Only three of the kids still had their cell phones. The others were lost in the rush to get away from the fire. They tried to get a signal on the phones but couldn’t. There was no signal in this remote location. There was no way to call anyone and let them know they were okay. There was no way they could call and let anyone know where they were. Hours dragged on. As the sun dropped on the horizon, the kids went through their packs and found a couple of packages of crackers and a couple of bags of chips. There was nothing else to eat. Hilda pulled out a scarf and put all the food on it so it could be divided up among the ten people stranded. They ate a meager meal, drank some of the spring water from the pond with their hands as cups and waited. The temperature in the canyon dropped when the sun set. The kids wore only shorts or jeans and tee-shirts. That day started out sunny and seventy-eight degrees. They lay in the grass beside the pond and huddled together shivering, using the nine saddle pads for cover. They hoped for rescue i
n the morning. All ten spent a terrible night in complete darkness on the cold rocky ground.
CHAPTER EIGHT
As dawn broke the next morning a large male cougar crept through the entrance to the canyon on scorched pads. He’d smelled water. Once inside the canyon, he smelled something else more inviting. He kept to the wall and stalked toward the horses. They were large but he’d downed a bull elk before and knew one of them would feed him for more than a week.

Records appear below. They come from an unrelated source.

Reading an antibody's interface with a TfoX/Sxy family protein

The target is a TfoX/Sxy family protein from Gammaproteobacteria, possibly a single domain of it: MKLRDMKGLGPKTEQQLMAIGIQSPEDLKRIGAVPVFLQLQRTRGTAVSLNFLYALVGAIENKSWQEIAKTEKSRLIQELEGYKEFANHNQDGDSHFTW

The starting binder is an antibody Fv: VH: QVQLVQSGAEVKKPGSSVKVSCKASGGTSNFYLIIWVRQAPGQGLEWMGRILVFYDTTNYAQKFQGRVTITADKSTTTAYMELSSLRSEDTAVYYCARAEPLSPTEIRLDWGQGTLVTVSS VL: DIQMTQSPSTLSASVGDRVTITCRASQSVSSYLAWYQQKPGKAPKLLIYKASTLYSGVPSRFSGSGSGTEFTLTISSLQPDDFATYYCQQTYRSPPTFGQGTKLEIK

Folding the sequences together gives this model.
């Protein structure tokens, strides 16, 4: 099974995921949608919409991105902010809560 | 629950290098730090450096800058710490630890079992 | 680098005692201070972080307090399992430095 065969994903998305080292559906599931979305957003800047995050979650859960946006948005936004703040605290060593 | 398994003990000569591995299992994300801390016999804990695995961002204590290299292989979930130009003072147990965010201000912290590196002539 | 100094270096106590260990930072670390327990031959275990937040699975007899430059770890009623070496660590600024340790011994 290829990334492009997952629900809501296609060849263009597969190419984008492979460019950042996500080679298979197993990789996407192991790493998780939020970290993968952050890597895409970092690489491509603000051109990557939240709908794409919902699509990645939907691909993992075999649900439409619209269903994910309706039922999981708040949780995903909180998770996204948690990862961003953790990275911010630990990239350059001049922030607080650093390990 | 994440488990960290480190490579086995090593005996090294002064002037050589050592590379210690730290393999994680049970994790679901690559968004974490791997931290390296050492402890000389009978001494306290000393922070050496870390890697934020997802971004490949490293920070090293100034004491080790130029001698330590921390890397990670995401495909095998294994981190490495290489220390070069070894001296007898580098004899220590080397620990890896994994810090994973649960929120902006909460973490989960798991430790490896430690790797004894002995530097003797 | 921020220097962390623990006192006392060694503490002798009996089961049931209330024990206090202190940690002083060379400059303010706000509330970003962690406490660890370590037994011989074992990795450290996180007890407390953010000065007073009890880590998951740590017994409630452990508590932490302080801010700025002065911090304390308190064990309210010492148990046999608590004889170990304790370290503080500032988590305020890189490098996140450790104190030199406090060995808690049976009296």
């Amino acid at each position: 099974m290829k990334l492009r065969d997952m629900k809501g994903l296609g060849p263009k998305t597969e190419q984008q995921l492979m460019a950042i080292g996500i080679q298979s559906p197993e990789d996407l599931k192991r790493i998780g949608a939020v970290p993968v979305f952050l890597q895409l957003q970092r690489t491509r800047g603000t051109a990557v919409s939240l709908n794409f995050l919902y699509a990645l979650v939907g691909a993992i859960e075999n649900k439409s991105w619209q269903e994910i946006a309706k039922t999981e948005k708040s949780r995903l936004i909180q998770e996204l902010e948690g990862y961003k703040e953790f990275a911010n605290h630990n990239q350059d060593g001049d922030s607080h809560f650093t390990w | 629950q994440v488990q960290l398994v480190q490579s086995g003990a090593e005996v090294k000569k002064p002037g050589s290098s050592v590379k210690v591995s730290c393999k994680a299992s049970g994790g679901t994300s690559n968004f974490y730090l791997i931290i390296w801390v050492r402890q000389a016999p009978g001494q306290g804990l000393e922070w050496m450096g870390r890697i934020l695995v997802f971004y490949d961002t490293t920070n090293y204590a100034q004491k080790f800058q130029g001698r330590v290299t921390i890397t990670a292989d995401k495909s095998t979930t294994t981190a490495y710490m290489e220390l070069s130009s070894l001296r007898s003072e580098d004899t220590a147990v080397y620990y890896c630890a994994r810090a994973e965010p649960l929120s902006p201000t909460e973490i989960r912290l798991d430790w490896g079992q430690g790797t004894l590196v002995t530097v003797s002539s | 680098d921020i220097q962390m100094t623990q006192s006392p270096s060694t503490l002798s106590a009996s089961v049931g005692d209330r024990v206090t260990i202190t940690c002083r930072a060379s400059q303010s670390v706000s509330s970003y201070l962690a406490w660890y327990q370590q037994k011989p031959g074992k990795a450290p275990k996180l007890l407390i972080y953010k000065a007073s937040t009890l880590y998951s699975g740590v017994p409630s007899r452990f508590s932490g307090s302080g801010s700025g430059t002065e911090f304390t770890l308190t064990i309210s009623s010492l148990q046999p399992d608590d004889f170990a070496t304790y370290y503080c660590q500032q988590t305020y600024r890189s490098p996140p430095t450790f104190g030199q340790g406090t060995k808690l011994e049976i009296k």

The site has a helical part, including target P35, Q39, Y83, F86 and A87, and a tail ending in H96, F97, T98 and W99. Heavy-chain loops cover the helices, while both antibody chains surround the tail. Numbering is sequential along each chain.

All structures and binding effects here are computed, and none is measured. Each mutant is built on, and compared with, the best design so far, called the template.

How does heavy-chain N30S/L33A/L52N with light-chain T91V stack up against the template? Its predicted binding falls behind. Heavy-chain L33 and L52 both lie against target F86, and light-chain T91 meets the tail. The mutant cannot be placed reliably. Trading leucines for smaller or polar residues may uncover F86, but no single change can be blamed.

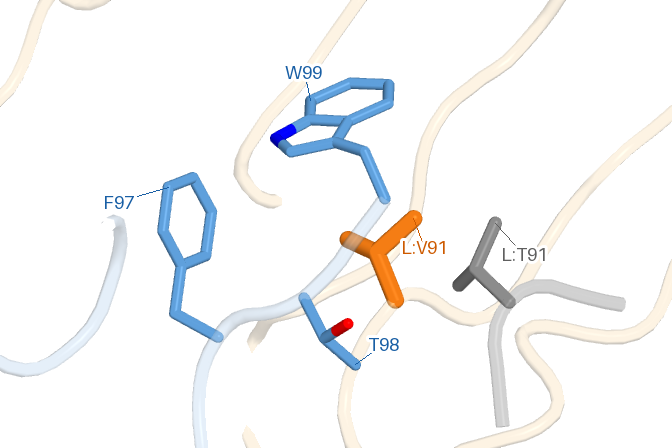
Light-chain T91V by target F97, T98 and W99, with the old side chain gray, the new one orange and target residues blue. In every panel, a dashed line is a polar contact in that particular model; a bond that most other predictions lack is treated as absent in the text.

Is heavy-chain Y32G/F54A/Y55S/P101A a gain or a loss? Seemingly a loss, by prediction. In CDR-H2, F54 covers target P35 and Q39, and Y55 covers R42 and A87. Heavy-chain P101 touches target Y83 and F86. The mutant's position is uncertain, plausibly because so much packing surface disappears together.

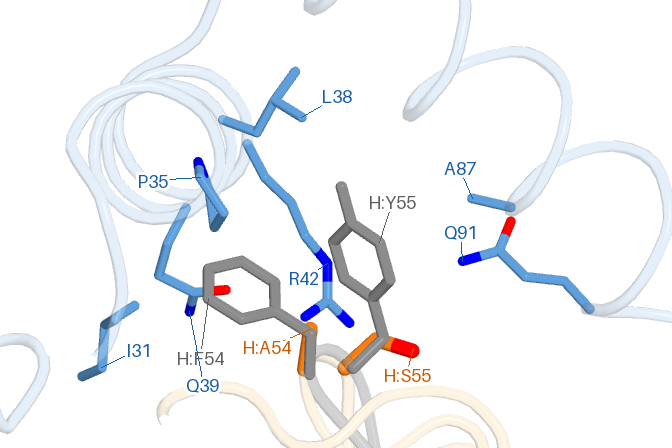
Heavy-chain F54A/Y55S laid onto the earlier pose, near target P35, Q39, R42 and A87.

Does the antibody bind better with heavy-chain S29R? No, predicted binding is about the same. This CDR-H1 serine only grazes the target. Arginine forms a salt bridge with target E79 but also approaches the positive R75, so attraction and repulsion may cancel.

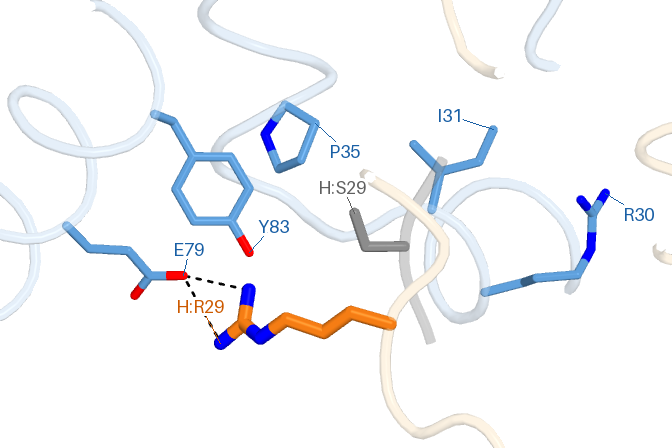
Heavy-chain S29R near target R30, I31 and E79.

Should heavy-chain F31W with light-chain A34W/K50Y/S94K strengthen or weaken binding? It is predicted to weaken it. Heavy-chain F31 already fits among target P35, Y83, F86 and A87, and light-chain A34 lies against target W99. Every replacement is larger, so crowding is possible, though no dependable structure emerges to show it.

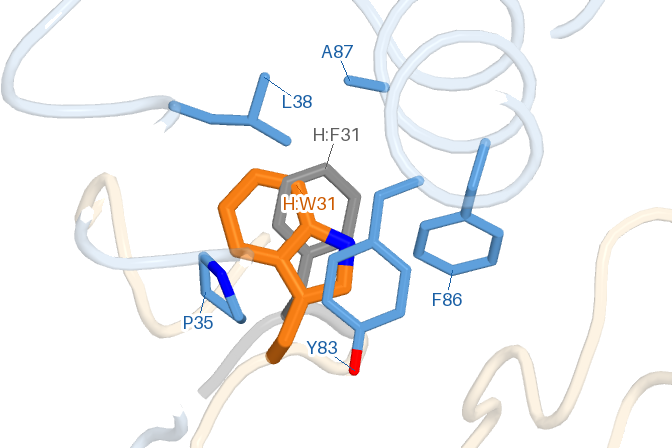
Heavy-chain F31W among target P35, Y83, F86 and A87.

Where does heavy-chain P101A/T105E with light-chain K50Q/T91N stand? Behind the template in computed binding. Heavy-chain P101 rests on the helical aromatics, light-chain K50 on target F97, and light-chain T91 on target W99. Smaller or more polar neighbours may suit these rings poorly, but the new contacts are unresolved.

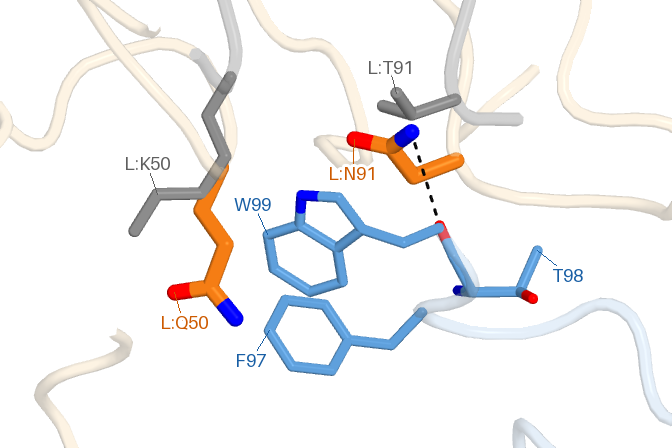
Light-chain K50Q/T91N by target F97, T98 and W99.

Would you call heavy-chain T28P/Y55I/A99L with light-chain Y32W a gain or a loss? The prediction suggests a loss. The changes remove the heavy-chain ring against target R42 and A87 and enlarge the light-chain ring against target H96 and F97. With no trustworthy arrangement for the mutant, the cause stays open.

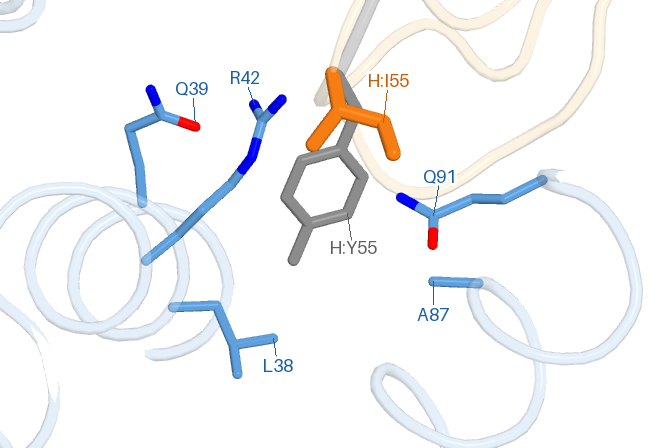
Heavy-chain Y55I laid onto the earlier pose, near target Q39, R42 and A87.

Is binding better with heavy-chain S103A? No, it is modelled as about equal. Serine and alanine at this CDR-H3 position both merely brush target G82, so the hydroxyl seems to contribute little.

Desperado spotted the large cat. He nosed Prince Ali awake.
“Take a look over there, will you,” he said to Ali.
Ali’s heart began to thump in his chest. “I had one of those jump on me before. They have big teeth and long claws. I have the scars to prove it too. I think he’s looking to eat one of us.
“How about we teach him a lesson,” Desperado said under his breath. He just couldn’t let that cat harm Hilda, Todd or any of the others. He’d thought about it before waking Ali.
“What did you have in mind?” Ali asked nervously.
“He can’t catch two of us at the same time. I think we need to charge him. I’ll bet he runs away if he thinks we are going to stomp him with our feet,” Desperado suggested while his eyes never left the cat.
“Let’s ignore him so he doesn’t know we know he’s there. We should give him time to get closer. We need to keep the others quiet,” Ali said. “You keep an eye on him and I’ll let the other horses know what we’re doing. The kids are sleeping. I hope they stay that way for a little while.”